Table 3 Association between participants’ laboratory test results and HBsAg positivity On multivariable analysis, women 20 years of age or younger were
2.5-fold more likely to test positive than those aged above 20 years; aOR 2.54, CI (1.31 to mostly 4.90); p value 0.006 (table 2 footnote). Discussion This study highlights the high prevalence of HBV infection (11.8%) among pregnant women attending ANC in two hospitals in postconflict northern Uganda. Although the prevalence of HBV and HIV infections in this region exceeds those in most other regions of Uganda that have not experienced prolonged civil conflict and internment in camps, no causal relationship between HBV infection and civil conflict can be inferred from these findings from a cross-sectional study. We also found that about 15% of the HBsAg positive mothers were also
HBeAg positive. The prevalence of HBV infection was higher among women aged 20 years or younger (20%) compared with the older women (8.7%). HIV infection among the study population was also high (9.3%). However, there was no significant association between HIV infection and HBV infection among the pregnant women included in this study. The prevalence of HBV infection among pregnant women in this study is consistent with findings from a study in Nigeria of a prevalence of 11%. The prevalence of HBeAg (33%) was, however, higher in the Nigerian study.12 The majority of people who get HBV infection after the neonatal period tend to clear the virus over time. The natural history of hepatitis B infection follows three phases: immune tolerant, immune active and immune inactive phases. During the immune active phase when the virus is actively replicating and HBV DNA is high, HBeAg becomes positive and the individual is at a higher risk of transmitting the virus. In the immune inactive phase, the individual has cleared the virus and HBsAg from the blood and becomes less or not infectious to others unless they revert to the immune active phase. The liver enzymes, particularly ALT, are normal during the immune tolerant and immune inactive phases. In our study, the liver enzymes were
largely within normal ranges and did not vary significantly between HBsAg-positive and HBsAg-negative pregnant mothers. This may mean that most of our mothers were in the immune intolerant or immune inactive phases of their infections.
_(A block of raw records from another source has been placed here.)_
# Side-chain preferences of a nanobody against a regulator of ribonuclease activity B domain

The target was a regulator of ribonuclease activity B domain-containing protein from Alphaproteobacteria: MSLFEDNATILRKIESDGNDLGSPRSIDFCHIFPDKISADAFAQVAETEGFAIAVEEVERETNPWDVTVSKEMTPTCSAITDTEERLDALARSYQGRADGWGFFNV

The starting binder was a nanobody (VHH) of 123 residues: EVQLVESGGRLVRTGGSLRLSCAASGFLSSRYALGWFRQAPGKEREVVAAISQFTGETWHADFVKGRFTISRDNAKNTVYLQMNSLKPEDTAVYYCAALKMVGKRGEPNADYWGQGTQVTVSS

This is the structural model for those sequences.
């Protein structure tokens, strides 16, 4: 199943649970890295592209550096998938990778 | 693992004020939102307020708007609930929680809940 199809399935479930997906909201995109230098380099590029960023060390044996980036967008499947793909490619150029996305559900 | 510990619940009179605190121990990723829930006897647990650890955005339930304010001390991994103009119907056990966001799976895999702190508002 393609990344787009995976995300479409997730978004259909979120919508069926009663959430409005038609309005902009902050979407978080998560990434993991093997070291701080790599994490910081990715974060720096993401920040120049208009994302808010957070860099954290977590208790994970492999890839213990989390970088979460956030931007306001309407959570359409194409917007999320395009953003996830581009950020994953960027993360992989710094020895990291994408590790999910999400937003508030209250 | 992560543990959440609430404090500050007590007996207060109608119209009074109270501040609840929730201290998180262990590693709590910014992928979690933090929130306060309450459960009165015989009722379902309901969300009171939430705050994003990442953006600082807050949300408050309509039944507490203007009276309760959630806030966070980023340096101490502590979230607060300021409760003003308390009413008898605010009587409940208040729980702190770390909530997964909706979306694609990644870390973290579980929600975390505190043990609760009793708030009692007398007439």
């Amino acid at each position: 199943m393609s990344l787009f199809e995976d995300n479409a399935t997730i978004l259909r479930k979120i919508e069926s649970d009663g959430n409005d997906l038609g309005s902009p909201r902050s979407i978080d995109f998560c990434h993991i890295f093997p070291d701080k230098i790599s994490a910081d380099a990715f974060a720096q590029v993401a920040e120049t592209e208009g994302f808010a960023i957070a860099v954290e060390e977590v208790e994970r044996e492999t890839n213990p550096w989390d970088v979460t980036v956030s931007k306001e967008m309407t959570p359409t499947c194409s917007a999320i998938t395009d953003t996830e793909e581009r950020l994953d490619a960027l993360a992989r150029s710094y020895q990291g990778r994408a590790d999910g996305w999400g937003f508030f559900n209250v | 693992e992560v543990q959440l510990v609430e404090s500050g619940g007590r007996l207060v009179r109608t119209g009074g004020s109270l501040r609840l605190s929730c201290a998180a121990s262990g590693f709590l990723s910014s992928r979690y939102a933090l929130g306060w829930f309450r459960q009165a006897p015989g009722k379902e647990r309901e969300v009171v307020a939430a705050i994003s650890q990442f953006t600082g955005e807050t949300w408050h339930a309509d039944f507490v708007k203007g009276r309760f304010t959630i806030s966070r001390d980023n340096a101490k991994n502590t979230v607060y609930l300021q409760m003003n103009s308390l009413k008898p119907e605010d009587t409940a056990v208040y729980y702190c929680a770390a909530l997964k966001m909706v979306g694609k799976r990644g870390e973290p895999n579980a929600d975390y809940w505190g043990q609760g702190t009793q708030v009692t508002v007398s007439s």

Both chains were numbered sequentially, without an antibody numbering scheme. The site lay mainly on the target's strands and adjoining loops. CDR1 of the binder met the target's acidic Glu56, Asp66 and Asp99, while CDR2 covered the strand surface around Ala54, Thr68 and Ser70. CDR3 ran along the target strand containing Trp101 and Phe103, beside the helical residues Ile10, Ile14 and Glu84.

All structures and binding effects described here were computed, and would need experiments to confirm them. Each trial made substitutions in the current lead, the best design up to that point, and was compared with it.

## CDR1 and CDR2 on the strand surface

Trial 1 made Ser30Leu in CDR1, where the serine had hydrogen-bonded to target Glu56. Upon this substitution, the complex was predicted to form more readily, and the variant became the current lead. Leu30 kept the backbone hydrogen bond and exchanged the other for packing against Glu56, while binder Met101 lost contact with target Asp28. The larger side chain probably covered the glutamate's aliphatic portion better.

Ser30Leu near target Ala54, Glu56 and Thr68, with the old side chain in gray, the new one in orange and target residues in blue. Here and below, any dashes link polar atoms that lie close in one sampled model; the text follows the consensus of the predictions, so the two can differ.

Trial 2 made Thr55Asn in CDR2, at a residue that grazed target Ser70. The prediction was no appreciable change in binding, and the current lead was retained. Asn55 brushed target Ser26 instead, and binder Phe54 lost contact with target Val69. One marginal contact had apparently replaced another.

In the Nigerian study where prevalence Cilengitide of HBeAg was up to 33%, it is probable that the mothers were in the immune active phases and could have had recent infections or were reverting from immune inactive to active phases.19 The finding in this study that 3 in 20 pregnant women with positive HBsAg are also HBeAg positive means that many unborn babies in northern Uganda are at an even higher risk of infection with HBV. The infants of all these HBsAg positive mothers will need immediate vaccination with HBV vaccine on delivery.